=== WHAT YOU ARE ASKED TO DO ===
Both ends included, restate word for word the lines from the first line of the listing through the line containing "## Asp58Gln, Ala95Leu and Asp109Gln". Leave the pictures out.

───── DATA FOR REVIEW ─────

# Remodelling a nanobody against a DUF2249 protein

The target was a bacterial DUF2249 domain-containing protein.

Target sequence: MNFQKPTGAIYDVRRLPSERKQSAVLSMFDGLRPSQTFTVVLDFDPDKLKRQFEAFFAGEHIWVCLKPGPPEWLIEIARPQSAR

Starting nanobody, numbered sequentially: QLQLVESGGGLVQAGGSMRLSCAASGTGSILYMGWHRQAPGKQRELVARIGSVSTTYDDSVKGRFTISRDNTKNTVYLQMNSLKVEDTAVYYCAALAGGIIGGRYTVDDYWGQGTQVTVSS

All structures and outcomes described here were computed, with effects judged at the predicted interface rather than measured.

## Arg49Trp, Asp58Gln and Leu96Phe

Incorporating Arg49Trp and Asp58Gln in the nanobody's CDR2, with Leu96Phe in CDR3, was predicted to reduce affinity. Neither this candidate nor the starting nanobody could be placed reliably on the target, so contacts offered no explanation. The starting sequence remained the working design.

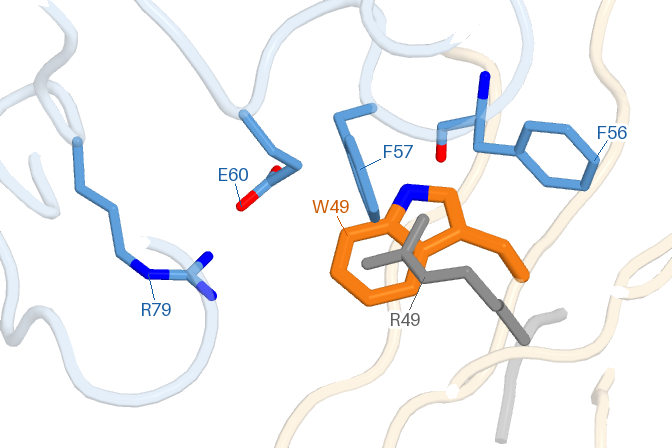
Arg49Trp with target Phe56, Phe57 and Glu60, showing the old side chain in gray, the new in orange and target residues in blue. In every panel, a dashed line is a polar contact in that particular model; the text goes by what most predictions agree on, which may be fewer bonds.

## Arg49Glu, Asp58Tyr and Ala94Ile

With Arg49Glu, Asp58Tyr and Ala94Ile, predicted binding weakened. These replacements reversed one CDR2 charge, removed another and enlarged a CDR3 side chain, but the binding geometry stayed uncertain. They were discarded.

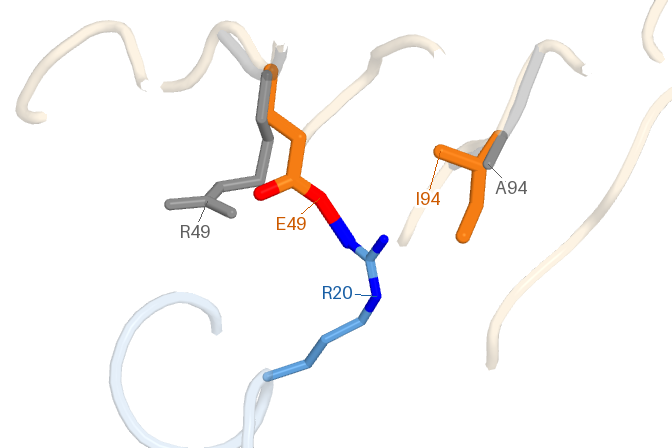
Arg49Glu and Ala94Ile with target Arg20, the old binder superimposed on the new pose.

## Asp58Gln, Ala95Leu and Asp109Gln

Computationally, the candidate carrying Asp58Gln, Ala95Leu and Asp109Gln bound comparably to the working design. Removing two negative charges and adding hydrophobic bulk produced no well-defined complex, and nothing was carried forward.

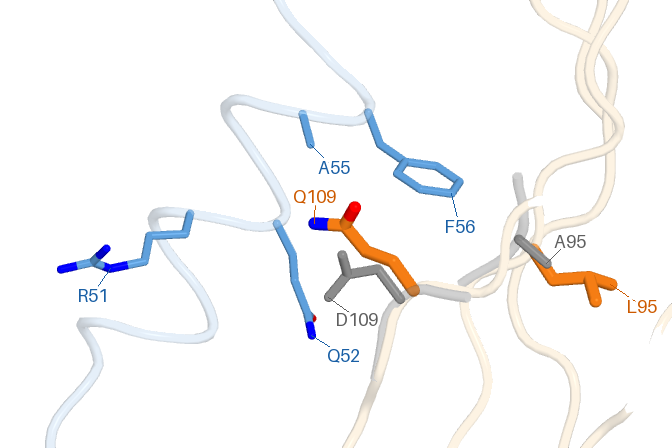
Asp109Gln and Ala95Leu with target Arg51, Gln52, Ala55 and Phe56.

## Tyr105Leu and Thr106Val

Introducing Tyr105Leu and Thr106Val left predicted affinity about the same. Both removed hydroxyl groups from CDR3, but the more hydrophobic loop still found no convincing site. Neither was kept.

─────

=== TASK RESPONSE ===
# Remodelling a nanobody against a DUF2249 protein

The target was a bacterial DUF2249 domain-containing protein.

Target sequence: MNFQKPTGAIYDVRRLPSERKQSAVLSMFDGLRPSQTFTVVLDFDPDKLKRQFEAFFAGEHIWVCLKPGPPEWLIEIARPQSAR

Starting nanobody, numbered sequentially: QLQLVESGGGLVQAGGSMRLSCAASGTGSILYMGWHRQAPGKQRELVARIGSVSTTYDDSVKGRFTISRDNTKNTVYLQMNSLKVEDTAVYYCAALAGGIIGGRYTVDDYWGQGTQVTVSS

All structures and outcomes described here were computed, with effects judged at the predicted interface rather than measured.

## Arg49Trp, Asp58Gln and Leu96Phe

Incorporating Arg49Trp and Asp58Gln in the nanobody's CDR2, with Leu96Phe in CDR3, was predicted to reduce affinity. Neither this candidate nor the starting nanobody could be placed reliably on the target, so contacts offered no explanation. The starting sequence remained the working design.

Arg49Trp with target Phe56, Phe57 and Glu60, showing the old side chain in gray, the new in orange and target residues in blue. In every panel, a dashed line is a polar contact in that particular model; the text goes by what most predictions agree on, which may be fewer bonds.

## Arg49Glu, Asp58Tyr and Ala94Ile

With Arg49Glu, Asp58Tyr and Ala94Ile, predicted binding weakened. These replacements reversed one CDR2 charge, removed another and enlarged a CDR3 side chain, but the binding geometry stayed uncertain. They were discarded.

Arg49Glu and Ala94Ile with target Arg20, the old binder superimposed on the new pose.

## Asp58Gln, Ala95Leu and Asp109Gln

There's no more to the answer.